Records
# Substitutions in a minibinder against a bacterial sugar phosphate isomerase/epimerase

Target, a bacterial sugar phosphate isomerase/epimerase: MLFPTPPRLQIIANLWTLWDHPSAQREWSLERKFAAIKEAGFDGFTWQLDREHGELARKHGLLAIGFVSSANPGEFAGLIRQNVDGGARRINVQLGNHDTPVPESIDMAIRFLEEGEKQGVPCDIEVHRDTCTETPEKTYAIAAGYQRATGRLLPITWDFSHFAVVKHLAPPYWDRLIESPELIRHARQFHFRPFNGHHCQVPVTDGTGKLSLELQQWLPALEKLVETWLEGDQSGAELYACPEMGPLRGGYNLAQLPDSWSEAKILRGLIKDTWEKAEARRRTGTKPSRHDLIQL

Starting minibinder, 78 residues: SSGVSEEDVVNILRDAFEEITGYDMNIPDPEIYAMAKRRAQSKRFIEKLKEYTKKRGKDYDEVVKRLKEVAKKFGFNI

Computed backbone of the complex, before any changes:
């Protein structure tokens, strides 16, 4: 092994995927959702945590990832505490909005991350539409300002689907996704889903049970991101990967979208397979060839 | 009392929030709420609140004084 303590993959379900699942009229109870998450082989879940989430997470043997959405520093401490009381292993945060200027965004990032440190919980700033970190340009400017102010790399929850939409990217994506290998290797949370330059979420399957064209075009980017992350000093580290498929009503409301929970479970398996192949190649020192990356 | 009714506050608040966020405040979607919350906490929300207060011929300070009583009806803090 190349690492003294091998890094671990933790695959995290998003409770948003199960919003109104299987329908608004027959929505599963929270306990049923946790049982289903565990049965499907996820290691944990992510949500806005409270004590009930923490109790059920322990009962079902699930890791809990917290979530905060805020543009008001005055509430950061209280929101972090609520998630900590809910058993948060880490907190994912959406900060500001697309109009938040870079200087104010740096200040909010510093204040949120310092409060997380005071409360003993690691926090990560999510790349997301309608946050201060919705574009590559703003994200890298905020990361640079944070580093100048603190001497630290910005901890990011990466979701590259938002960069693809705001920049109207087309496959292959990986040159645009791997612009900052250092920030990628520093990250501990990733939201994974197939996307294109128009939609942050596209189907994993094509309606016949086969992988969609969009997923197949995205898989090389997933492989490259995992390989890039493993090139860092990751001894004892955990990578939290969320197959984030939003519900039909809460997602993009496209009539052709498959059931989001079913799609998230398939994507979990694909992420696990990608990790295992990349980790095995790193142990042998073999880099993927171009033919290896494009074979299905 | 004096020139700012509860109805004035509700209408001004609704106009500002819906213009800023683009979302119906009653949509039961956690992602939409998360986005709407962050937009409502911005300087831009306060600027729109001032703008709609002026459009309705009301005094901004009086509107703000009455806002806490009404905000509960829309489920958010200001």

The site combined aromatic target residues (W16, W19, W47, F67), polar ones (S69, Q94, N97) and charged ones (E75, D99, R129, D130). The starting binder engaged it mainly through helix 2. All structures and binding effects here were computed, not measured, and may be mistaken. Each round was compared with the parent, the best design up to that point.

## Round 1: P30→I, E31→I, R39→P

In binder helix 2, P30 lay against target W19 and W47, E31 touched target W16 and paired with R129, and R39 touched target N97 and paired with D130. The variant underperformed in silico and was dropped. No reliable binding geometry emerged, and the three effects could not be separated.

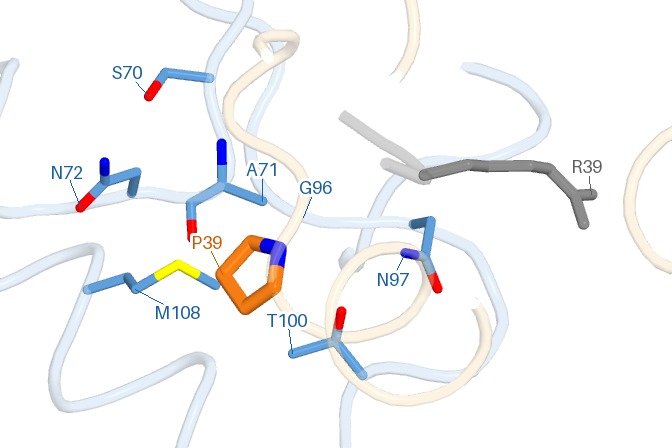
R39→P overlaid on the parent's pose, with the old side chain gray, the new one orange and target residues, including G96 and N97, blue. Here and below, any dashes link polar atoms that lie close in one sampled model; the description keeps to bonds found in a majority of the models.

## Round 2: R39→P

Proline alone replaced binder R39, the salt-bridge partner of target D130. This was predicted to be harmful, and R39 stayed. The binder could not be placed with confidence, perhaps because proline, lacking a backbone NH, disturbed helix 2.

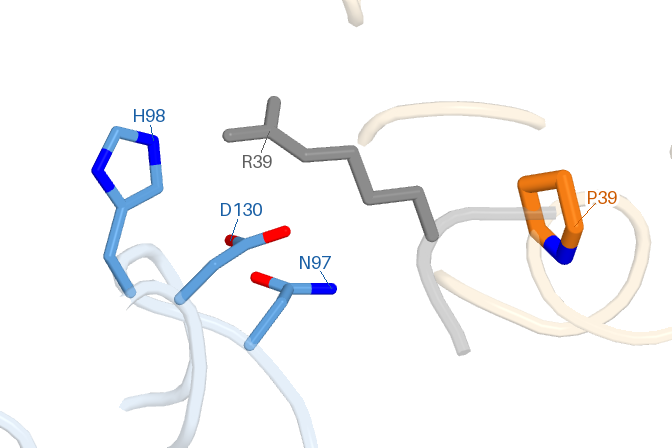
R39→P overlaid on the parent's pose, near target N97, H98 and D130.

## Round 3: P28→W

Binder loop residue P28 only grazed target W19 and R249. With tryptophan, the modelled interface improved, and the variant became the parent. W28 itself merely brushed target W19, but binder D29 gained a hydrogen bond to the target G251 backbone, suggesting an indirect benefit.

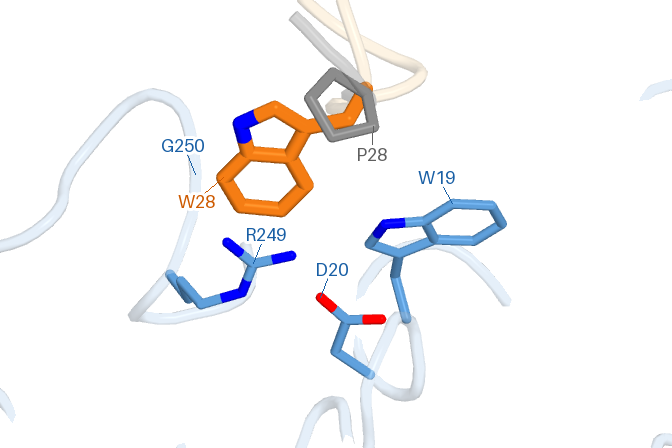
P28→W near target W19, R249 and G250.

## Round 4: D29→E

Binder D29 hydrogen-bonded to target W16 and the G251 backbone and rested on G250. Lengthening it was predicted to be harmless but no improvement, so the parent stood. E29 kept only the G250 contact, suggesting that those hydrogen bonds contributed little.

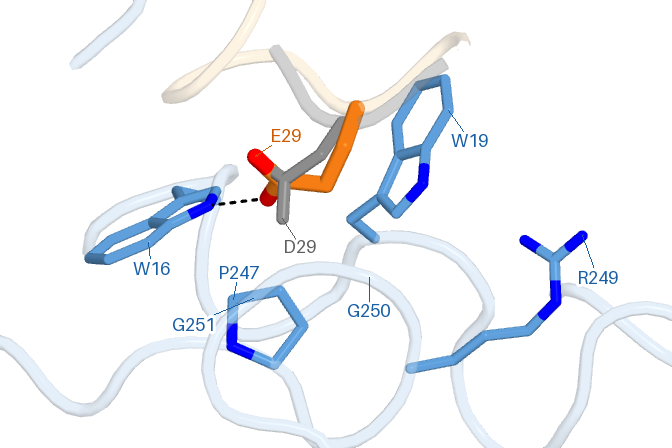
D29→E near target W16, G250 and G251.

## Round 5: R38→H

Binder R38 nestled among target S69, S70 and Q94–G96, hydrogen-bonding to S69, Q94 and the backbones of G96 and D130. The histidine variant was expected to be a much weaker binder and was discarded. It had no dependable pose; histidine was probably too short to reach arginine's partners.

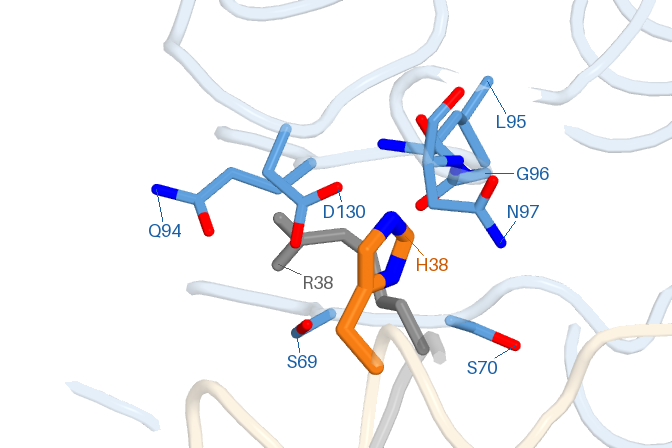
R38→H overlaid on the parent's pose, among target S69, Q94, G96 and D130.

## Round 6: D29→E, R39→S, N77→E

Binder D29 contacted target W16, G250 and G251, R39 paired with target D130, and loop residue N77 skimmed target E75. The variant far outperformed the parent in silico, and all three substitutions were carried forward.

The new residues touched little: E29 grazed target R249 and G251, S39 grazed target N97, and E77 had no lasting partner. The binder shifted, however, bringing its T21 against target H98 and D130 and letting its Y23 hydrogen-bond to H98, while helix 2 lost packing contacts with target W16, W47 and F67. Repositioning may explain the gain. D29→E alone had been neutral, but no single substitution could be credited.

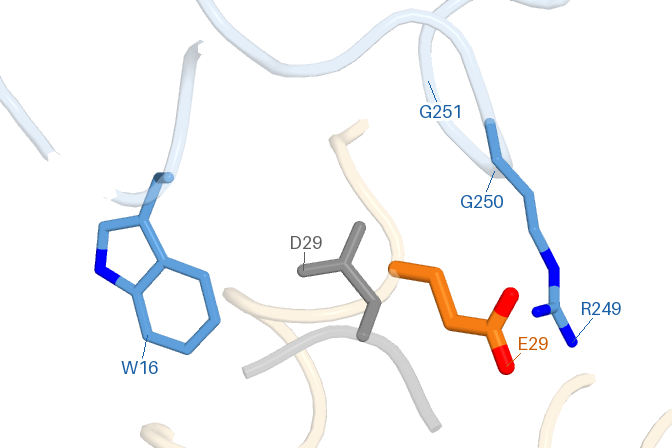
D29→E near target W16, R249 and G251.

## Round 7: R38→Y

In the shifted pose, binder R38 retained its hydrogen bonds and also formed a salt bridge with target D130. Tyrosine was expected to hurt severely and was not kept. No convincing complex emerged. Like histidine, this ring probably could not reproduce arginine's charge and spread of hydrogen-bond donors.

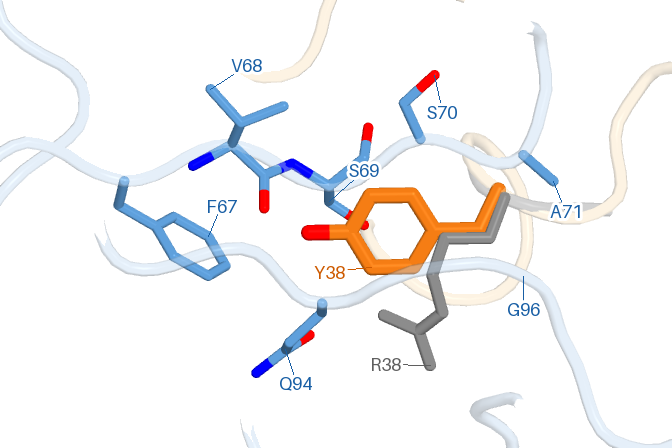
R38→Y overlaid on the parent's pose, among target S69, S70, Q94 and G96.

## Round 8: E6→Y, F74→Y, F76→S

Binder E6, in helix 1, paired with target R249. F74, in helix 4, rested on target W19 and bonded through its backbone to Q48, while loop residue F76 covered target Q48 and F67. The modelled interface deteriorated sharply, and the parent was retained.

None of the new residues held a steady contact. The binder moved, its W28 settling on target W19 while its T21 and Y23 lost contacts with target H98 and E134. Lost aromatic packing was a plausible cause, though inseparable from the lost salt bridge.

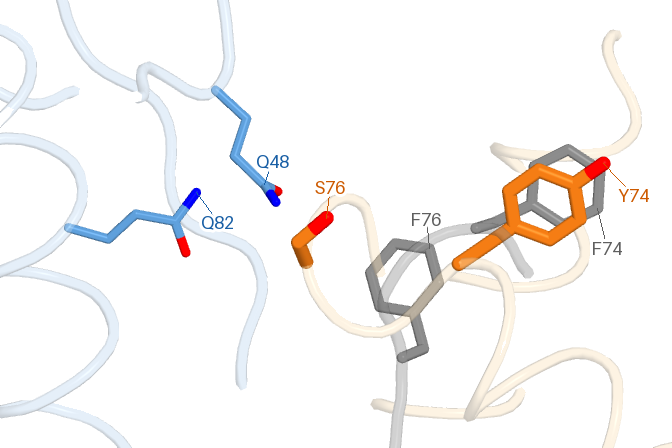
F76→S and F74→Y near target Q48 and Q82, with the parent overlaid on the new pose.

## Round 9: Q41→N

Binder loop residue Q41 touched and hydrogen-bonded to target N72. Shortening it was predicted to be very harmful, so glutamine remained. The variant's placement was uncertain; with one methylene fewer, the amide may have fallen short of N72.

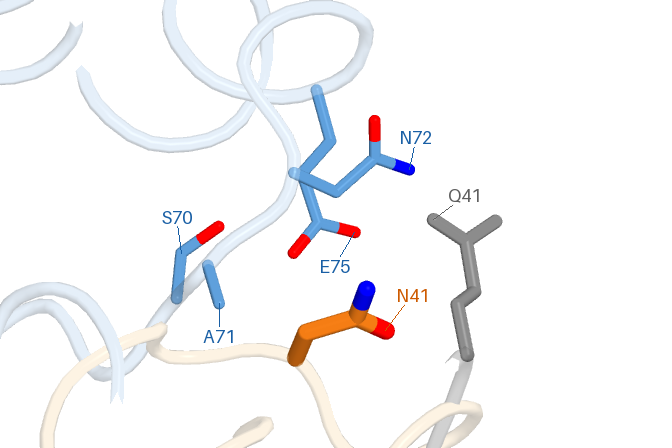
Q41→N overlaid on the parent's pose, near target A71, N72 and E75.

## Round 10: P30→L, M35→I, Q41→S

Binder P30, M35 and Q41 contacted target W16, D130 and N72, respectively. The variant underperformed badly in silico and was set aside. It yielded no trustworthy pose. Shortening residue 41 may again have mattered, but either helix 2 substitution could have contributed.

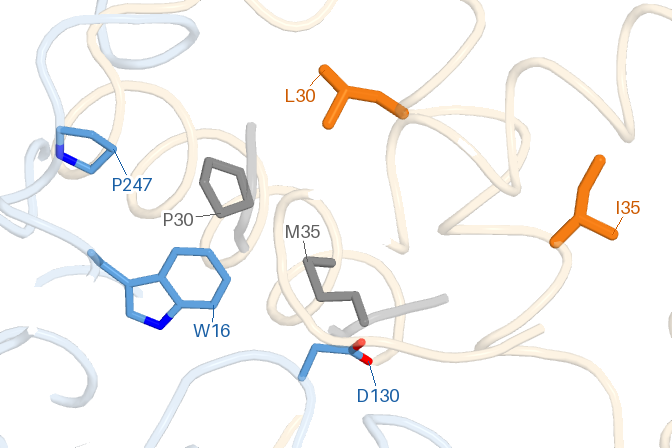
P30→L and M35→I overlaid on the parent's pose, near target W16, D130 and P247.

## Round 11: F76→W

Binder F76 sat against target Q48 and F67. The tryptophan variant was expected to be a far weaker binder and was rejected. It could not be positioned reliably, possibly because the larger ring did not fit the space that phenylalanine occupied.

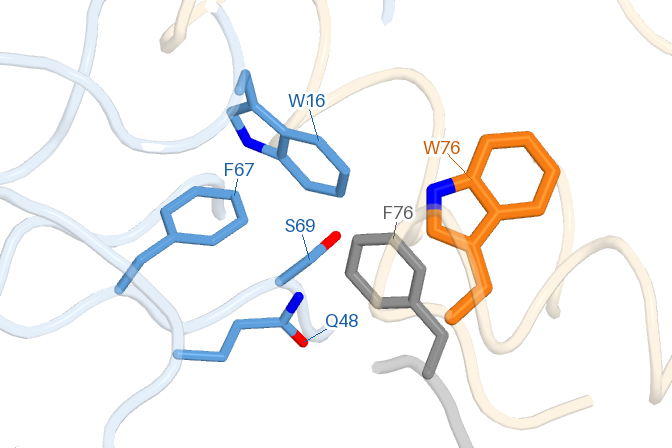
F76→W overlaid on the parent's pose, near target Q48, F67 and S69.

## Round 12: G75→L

Task to complete
Find the line with "F76→S and F74→Y" in the data above, and from there retype each line exactly through the line with "## Round 11: F76→W", skipping the pictures along the way.

Exercise result
F76→S and F74→Y near target Q48 and Q82, with the parent overlaid on the new pose.

## Round 9: Q41→N

Binder loop residue Q41 touched and hydrogen-bonded to target N72. Shortening it was predicted to be very harmful, so glutamine remained. The variant's placement was uncertain; with one methylene fewer, the amide may have fallen short of N72.

Q41→N overlaid on the parent's pose, near target A71, N72 and E75.

## Round 10: P30→L, M35→I, Q41→S

Binder P30, M35 and Q41 contacted target W16, D130 and N72, respectively. The variant underperformed badly in silico and was set aside. It yielded no trustworthy pose. Shortening residue 41 may again have mattered, but either helix 2 substitution could have contributed.

P30→L and M35→I overlaid on the parent's pose, near target W16, D130 and P247.

## Round 11: F76→W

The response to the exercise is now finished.